COVID-19 Certification Requirements

The statement published on added, "COVID certification requires proof of full vaccination status, or a negative Lateral Flow Test in the previous 48 hours, or proof of recovery from a positive PCR test in the previous 30 - 180 days."

Other Measures

Other measures are reportedly to include a significantly increased use of face coverings, more people working from home and more social distancing.

Health Officials Warn COVID-19 Passports May Not Be Enough

Health officials in Northern Ireland have reportedly warned that COVID-19 passports may not be enough to stop hospitals being overwhelmed and "more severe restrictions" may need to be considered next month.

A COVID-19 modelling paper from the Department of Health has reportedly informed Executive ministers that positive cases have increased by 23% in a week.

The paper, which was reportedly seen by the PA news agency, reportedly attributes the surge partly to relaxations in the hospitality sector at the end of October and the return of schools after mid-term.

Hospital admissions have reportedly risen by 19% in the last week, and occupancy is reportedly up 10%.
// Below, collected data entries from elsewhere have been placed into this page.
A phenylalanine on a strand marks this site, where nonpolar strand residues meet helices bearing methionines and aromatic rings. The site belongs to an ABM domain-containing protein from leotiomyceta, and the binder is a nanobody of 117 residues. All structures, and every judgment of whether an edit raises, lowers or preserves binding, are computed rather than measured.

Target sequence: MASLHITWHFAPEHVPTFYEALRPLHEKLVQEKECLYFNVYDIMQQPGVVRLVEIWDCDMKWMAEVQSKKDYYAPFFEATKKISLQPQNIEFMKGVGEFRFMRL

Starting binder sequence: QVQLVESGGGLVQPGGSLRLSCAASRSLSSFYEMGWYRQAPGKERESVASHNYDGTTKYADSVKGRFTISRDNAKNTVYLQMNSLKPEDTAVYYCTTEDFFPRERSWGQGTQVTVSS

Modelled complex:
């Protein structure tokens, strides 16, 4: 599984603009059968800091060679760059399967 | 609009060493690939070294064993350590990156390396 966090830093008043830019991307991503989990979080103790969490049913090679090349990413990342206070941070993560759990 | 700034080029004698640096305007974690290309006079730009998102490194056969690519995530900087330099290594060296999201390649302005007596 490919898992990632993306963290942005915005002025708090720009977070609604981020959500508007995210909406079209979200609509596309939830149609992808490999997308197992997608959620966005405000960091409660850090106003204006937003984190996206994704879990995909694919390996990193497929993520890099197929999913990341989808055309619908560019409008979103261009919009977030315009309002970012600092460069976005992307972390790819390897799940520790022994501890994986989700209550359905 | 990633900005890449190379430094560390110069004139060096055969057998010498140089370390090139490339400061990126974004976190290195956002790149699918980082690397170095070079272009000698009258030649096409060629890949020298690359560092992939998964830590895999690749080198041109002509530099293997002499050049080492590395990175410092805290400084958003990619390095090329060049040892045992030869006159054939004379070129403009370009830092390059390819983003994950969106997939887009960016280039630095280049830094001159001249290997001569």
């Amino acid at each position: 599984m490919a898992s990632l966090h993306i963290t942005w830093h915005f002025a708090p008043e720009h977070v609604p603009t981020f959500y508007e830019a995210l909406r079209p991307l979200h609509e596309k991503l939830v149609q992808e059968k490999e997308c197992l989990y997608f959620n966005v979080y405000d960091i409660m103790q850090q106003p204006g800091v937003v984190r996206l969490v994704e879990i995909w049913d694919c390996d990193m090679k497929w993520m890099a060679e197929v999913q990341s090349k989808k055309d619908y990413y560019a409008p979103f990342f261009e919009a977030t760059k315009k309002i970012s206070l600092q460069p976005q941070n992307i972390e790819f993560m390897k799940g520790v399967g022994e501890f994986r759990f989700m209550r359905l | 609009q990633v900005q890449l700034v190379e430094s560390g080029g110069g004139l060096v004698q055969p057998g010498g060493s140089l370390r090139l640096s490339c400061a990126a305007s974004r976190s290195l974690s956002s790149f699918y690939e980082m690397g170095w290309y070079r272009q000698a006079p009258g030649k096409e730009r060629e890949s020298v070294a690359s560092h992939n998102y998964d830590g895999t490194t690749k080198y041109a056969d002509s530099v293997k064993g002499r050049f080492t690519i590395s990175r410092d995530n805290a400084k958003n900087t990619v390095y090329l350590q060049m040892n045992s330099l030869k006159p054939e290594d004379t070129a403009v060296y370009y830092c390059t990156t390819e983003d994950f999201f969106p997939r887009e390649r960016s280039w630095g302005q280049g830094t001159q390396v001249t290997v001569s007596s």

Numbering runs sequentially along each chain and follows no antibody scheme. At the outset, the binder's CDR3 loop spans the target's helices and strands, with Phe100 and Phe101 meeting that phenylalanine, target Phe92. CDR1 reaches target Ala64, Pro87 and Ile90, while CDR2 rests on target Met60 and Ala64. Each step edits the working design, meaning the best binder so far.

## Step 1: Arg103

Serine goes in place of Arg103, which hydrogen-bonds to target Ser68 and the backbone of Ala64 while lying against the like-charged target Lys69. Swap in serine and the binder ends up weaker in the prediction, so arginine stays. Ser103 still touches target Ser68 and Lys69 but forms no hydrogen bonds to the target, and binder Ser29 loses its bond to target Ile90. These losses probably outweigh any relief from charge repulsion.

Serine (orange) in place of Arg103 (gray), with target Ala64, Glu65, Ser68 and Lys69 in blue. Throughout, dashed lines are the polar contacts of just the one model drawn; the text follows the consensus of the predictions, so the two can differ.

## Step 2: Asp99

The conversion rate of cases to hospital admissions has reportedly risen above 2% for the first time since early September, and is reportedly now estimated at approximately 2.8%.

The paper reportedly said that an increase in admissions is inevitable in the coming week and will continue to increase beyond that if cases numbers are not reduced.

Officials reportedly warned that community transmission is at a "high level and increasing rapidly".

The modelling paper reportedly noted that ICU occupancy and deaths have decreased in the last week, but reportedly stressed that the lag in those indicators means that they do not account for the recent surge in infections.

The Health Department experts reportedly stated that without further intervention "as soon as possible", modelling suggests hospital capacity may be exceeded in mid-December, if the current trajectory follows a central pathway.

The paper reportedly stated, "Evidence suggests that adherence to guidelines by the public is declining and that there has been very low uptake of COVID certification on a voluntary basis by the hospitality sector."

The paper reportedly stated the need for immediate measures to increase adherence to current mitigations, such as face mask use and work from home guidance, and reportedly said that those mitigations will be unlikely to bring the reproduction rate below one unless they are accompanied by "widespread use of COVID certification across higher risk settings".

The paper reportedly warned that all of those measures combined may not be sufficient to reduce case numbers, and reportedly said that without a significant decline in community transmission in the next three weeks, "there is a risk that more severe restrictions will need to be considered from mid-December to avoid hospital capacity from being overwhelmed".